━━━━━ Dataset records

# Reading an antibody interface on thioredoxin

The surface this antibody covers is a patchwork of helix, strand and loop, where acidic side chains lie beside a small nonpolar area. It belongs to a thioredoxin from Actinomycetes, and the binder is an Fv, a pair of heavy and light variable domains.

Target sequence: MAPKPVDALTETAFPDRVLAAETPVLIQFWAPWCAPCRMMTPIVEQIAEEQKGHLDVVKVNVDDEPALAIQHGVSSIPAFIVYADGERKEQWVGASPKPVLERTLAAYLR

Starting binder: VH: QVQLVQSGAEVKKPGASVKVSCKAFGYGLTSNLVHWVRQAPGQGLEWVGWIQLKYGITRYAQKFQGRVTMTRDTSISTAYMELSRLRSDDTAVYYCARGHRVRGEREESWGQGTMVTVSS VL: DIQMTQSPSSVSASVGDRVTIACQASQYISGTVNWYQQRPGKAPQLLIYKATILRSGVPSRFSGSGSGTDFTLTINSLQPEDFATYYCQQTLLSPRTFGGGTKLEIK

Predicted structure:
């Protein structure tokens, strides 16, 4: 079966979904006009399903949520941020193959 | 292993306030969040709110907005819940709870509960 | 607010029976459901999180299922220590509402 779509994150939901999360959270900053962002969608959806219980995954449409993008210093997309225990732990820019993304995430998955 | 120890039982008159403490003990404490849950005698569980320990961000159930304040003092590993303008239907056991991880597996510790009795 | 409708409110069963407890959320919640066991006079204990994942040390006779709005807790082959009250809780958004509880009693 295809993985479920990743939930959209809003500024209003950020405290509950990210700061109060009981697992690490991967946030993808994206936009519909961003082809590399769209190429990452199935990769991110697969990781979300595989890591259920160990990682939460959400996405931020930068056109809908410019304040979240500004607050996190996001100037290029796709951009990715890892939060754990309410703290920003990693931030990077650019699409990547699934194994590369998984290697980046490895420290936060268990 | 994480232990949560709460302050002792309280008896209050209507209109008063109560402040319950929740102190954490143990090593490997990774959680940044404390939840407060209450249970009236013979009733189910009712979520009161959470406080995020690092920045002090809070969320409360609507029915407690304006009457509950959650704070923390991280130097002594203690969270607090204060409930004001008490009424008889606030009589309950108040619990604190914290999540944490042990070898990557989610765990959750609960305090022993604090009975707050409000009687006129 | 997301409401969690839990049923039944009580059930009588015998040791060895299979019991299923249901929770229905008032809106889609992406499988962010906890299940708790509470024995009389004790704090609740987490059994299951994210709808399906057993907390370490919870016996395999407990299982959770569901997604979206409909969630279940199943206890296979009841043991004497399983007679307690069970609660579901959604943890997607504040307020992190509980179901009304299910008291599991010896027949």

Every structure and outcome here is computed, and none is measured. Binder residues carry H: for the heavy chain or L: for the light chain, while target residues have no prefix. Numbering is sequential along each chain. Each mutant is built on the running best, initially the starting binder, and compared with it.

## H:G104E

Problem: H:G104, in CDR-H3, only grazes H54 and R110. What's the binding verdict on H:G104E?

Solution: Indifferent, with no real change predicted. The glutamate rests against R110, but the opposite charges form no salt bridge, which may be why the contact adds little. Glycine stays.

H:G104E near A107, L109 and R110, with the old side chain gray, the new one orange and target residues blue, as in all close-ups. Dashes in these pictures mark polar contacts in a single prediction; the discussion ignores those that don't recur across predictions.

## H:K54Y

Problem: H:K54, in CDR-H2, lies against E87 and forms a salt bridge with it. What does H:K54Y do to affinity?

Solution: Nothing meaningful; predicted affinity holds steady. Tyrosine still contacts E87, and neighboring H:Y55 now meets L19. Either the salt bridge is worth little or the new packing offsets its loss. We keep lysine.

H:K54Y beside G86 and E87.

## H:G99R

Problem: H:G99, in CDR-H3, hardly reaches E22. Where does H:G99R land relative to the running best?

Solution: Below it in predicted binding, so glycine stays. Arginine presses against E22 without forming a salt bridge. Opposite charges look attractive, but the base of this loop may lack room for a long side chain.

━━━━━━━━━━

_Task details_: Your answer should be the lines above from the one containing "Solution: Indifferent, with" through the one containing "Problem: H:K54, in", copied exactly and with both ends kept.

_Answer area_:
Solution: Indifferent, with no real change predicted. The glutamate rests against R110, but the opposite charges form no salt bridge, which may be why the contact adds little. Glycine stays.

H:G104E near A107, L109 and R110, with the old side chain gray, the new one orange and target residues blue, as in all close-ups. Dashes in these pictures mark polar contacts in a single prediction; the discussion ignores those that don't recur across predictions.

## H:K54Y

Problem: H:K54, in CDR-H2, lies against E87 and forms a salt bridge with it. What does H:K54Y do to affinity?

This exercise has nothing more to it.